School of Medicine, Autonomous University of the State of Morelos, Cuernavaca, México.
Independent researcher, México.
Int J Health Plann Manage. 2019 Jan;34(1):e46-e71. doi: 10.1002/hpm.2698. Epub 2018 Nov 8.
To present a systematic narrative review, informed by international experience, on the use of genomic analysis technologies in the primary care of noncommunicable chronic diseases (NCDs) during the last 20 years.
We used the methodology for conducting systematic reviews proposed by the Center for Coordination and Information on Evidence for Policies and Practices. The selected articles were organized by time, place, study design, and type of DNA sequencing. Finally, we analyzed the implications of our findings for health systems in middle-income and low-income countries focusing on a NCD high prevalence country such as México.

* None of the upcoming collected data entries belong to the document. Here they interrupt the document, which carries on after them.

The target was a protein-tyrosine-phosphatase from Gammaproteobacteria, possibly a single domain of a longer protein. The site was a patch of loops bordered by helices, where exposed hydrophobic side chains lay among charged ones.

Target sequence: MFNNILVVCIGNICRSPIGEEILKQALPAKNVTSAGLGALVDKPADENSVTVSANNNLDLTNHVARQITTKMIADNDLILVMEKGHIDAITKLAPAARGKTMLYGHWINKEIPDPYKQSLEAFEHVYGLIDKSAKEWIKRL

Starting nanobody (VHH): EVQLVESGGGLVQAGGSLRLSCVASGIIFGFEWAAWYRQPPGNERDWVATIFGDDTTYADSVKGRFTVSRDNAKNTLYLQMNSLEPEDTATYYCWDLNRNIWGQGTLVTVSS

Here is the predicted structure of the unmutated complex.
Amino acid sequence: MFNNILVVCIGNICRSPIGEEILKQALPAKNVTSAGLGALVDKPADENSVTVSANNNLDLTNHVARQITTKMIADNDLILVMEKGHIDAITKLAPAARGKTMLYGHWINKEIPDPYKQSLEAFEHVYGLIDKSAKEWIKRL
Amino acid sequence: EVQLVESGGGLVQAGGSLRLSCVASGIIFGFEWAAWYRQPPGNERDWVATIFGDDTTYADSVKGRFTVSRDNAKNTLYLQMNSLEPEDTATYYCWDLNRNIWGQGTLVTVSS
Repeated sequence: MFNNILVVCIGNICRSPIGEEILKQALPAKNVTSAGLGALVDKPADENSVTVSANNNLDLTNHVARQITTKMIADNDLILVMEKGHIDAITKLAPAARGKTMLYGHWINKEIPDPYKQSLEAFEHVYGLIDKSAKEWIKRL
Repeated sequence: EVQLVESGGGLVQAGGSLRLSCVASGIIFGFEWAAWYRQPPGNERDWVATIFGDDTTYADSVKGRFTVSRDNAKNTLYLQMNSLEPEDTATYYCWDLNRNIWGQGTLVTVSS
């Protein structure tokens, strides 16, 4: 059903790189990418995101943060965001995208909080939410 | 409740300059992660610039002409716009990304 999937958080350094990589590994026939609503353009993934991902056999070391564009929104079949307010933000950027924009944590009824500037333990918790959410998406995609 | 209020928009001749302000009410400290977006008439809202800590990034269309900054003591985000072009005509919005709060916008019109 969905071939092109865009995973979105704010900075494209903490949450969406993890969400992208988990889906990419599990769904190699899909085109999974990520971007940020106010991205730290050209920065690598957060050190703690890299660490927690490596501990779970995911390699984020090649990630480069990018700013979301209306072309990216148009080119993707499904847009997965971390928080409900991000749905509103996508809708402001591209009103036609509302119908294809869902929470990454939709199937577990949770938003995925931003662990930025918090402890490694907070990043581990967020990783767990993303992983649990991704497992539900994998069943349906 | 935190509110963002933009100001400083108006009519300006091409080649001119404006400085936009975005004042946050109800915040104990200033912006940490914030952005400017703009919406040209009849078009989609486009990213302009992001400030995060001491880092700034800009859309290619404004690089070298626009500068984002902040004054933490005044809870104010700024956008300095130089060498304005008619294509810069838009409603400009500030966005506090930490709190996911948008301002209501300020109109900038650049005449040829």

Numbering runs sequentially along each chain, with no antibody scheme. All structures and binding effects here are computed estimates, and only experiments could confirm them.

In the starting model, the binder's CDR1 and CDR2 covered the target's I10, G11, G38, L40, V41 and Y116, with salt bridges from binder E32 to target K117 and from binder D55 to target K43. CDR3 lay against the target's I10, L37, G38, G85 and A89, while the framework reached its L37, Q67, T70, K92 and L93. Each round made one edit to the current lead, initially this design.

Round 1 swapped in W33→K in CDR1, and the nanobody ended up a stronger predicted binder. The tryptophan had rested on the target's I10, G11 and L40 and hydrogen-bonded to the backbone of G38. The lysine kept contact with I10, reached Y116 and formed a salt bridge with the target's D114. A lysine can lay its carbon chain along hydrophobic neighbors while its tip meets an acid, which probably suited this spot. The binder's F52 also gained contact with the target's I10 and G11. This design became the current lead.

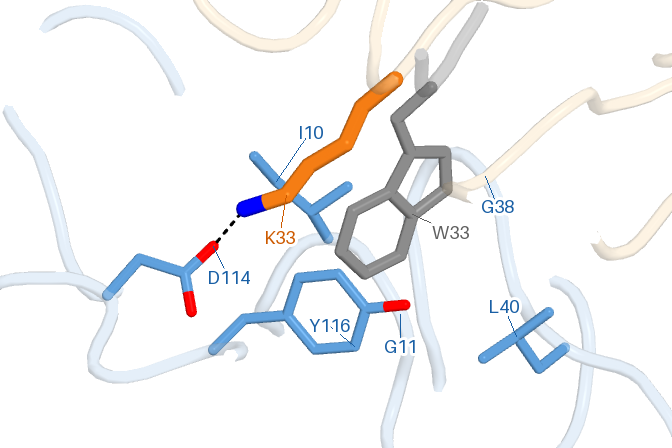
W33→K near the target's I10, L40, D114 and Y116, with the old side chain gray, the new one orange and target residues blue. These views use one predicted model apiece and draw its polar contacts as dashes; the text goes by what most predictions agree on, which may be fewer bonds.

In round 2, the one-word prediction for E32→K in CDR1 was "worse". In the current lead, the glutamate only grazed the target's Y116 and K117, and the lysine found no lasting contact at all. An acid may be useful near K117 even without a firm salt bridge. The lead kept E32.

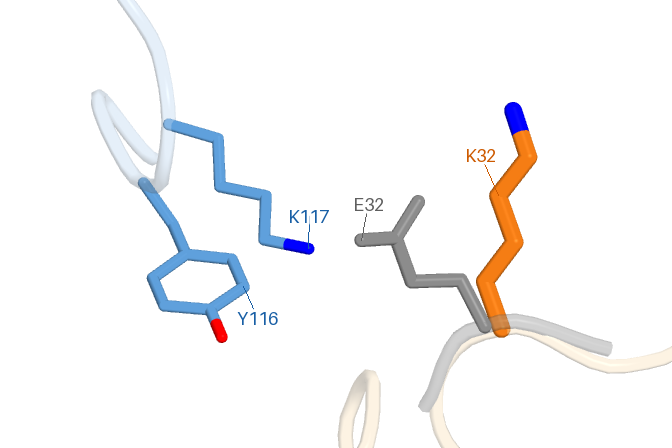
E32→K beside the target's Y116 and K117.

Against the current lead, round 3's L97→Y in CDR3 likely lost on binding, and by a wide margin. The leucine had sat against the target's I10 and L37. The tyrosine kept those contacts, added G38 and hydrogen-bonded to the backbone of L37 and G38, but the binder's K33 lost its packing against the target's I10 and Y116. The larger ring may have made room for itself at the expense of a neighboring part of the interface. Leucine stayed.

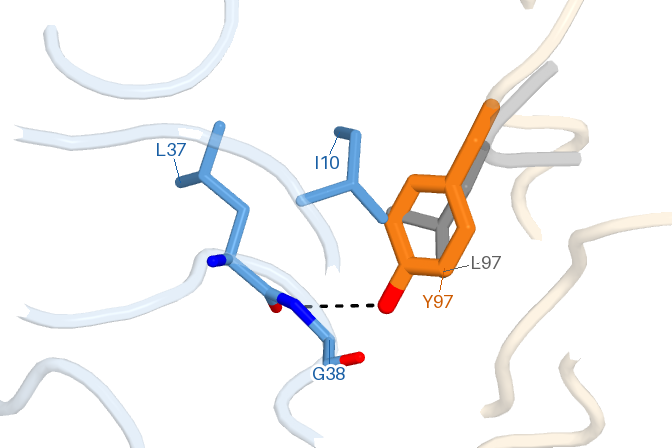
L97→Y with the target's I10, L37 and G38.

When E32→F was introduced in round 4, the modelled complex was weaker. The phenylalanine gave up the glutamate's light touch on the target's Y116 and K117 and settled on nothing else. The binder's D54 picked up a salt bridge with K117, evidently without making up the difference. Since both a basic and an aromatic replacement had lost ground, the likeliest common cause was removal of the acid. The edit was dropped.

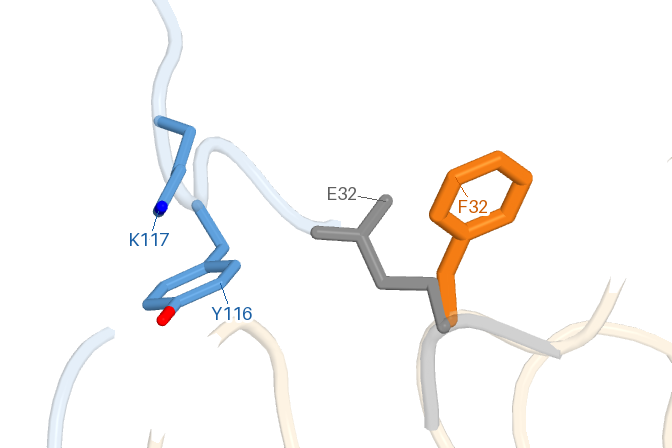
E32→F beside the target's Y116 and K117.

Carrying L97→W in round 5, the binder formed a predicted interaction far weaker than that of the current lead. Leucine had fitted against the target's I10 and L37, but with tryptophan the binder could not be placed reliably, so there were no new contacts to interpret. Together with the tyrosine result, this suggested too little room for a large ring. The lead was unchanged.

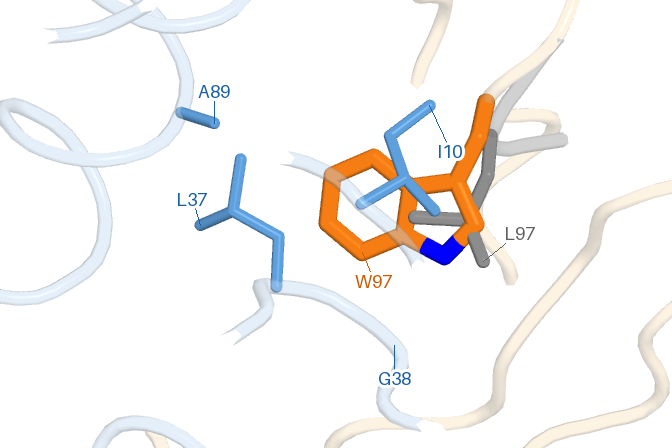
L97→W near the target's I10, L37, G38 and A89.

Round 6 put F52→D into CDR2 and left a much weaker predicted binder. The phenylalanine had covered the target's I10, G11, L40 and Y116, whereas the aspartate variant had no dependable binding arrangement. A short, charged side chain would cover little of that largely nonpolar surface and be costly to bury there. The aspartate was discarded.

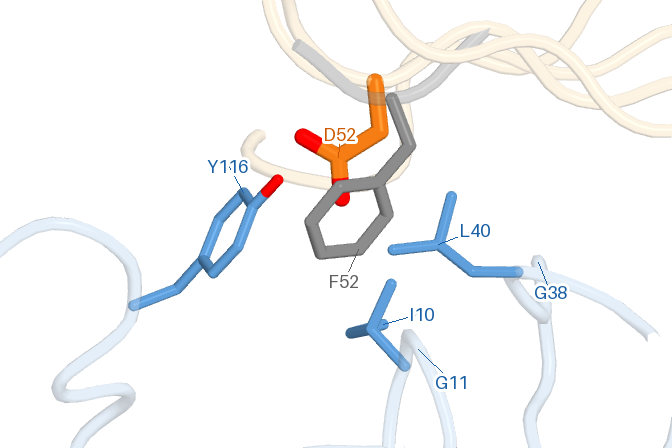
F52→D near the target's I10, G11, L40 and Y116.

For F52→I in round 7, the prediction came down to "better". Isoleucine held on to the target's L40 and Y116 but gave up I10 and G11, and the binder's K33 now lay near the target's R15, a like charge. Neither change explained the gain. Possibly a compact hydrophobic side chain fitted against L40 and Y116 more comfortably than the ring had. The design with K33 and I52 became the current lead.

Evidence concerning the use of DNA sequencing in primary care for NCDs was scarce and geographically concentrated in high-income countries. Use was limited by costs, insufficient knowledge among health care personnel, and a lack of confidence on the part of users.
The use of DNA sequencing for primary care of NCDs is a challenge for low- and middle-income countries. More evidence is needed on cost effectiveness, public funding mechanisms, and the training of health care personnel for its implementation.

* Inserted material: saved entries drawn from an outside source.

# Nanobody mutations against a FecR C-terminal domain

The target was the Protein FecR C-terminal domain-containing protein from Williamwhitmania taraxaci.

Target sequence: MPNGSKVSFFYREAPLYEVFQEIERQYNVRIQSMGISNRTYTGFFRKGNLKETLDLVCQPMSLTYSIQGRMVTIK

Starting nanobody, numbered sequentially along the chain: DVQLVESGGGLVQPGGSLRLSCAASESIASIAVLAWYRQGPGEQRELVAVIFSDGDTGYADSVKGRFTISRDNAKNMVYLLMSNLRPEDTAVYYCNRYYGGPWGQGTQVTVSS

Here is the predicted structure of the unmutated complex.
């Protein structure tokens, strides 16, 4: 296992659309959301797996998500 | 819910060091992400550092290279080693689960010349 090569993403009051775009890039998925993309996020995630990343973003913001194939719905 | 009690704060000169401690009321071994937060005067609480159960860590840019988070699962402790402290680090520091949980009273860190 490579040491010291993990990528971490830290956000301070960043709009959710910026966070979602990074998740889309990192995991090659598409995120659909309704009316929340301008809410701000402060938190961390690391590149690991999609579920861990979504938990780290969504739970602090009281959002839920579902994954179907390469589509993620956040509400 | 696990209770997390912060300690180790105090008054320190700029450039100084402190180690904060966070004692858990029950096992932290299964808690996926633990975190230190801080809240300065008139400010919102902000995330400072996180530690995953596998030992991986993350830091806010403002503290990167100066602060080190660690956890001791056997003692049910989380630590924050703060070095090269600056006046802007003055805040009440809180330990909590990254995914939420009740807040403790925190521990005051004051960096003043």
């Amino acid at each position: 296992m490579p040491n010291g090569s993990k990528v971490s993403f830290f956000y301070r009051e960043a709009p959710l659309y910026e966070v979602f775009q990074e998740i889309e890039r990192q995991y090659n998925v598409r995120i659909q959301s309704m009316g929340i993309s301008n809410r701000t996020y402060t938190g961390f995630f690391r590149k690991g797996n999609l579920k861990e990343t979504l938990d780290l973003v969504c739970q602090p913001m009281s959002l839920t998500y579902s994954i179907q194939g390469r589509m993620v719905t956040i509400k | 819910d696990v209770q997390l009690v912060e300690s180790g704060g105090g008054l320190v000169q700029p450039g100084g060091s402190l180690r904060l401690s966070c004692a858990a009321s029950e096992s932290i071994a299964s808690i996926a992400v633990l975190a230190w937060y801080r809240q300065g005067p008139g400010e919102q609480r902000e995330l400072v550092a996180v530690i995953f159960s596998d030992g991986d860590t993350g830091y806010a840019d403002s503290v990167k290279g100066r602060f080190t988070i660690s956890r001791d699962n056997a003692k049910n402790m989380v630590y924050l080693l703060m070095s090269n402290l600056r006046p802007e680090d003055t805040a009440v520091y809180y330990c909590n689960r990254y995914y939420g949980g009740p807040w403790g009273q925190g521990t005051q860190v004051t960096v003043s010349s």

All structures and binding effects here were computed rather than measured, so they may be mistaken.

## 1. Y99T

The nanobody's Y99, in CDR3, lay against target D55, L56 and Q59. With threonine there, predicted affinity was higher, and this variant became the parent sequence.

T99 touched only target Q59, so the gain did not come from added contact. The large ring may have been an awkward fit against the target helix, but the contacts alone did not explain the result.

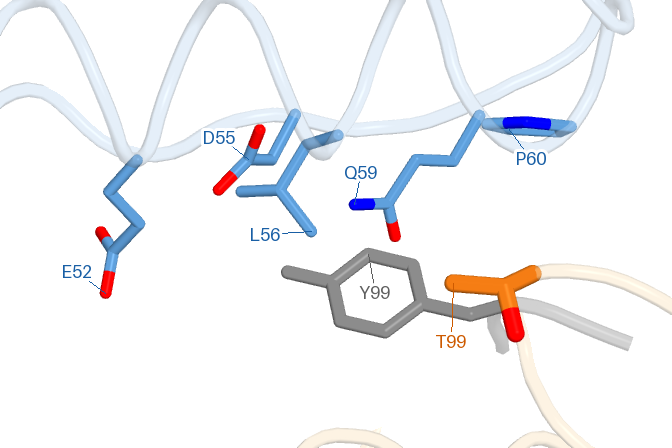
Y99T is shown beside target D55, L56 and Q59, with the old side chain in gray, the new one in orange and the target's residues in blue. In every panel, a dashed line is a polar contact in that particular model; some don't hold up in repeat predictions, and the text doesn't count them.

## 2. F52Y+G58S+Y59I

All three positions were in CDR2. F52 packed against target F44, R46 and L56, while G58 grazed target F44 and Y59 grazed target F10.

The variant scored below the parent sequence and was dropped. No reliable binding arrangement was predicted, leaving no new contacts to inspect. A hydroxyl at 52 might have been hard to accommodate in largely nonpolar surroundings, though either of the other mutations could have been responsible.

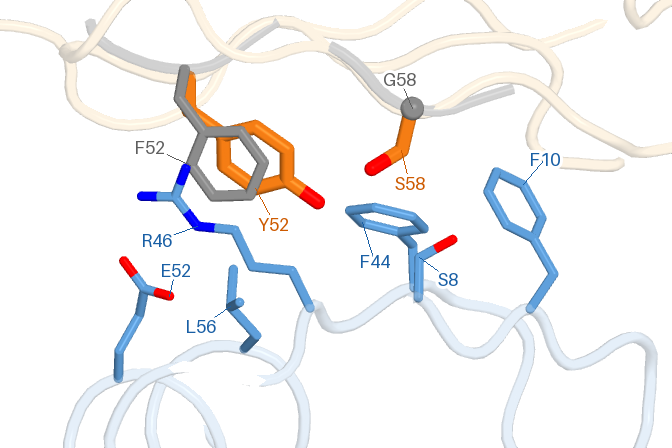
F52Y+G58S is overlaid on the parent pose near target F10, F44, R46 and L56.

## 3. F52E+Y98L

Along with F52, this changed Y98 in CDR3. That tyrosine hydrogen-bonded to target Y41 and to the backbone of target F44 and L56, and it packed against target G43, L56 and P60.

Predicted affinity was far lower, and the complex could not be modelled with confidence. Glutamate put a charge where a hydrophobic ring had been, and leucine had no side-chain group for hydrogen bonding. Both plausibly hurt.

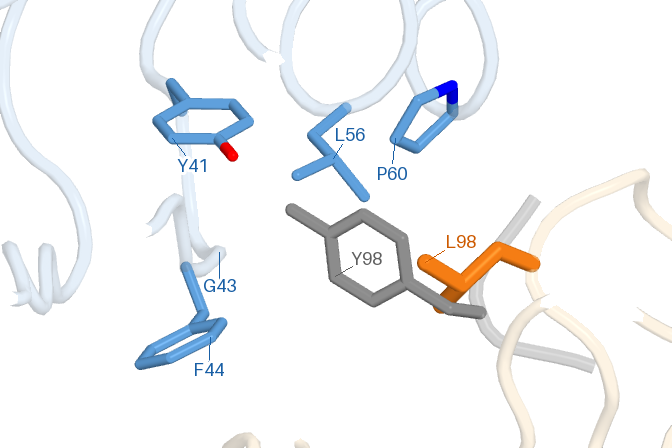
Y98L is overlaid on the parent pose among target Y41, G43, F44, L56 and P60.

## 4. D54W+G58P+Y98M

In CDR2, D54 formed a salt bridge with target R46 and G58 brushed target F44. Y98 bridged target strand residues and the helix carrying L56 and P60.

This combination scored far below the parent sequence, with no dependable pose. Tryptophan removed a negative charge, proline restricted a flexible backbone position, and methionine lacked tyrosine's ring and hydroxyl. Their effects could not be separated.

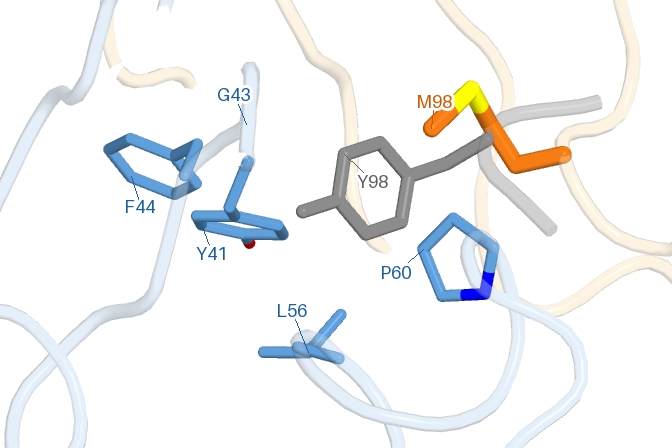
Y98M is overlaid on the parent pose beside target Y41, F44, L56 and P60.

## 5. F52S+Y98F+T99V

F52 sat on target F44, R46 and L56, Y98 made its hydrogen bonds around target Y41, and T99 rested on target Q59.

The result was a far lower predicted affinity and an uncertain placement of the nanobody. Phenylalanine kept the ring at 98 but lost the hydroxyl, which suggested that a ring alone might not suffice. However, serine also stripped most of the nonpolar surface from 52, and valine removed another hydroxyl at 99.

根据国际经验,对过去 20 年来基因组分析技术在非传染性慢性病(NCD)初级保健中的应用进行系统叙述性综述。
我们使用了协调和信息中心提出的证据进行政策和实践系统评价方法。选择的文章按时间、地点、研究设计和 DNA 测序类型进行组织。最后,我们分析了我们的发现对中低收入国家卫生系统的影响,重点关注墨西哥等 NCD 高流行国家。
有关 DNA 测序在 NCD 初级保健中的应用的证据很少,且在地理上集中在高收入国家。由于成本、医疗保健人员知识不足以及用户信心不足,其应用受到限制。
DNA 测序在 NCD 初级保健中的应用对中低收入国家来说是一个挑战。需要更多关于成本效益、公共资金机制和医疗保健人员培训的证据,以实施该技术。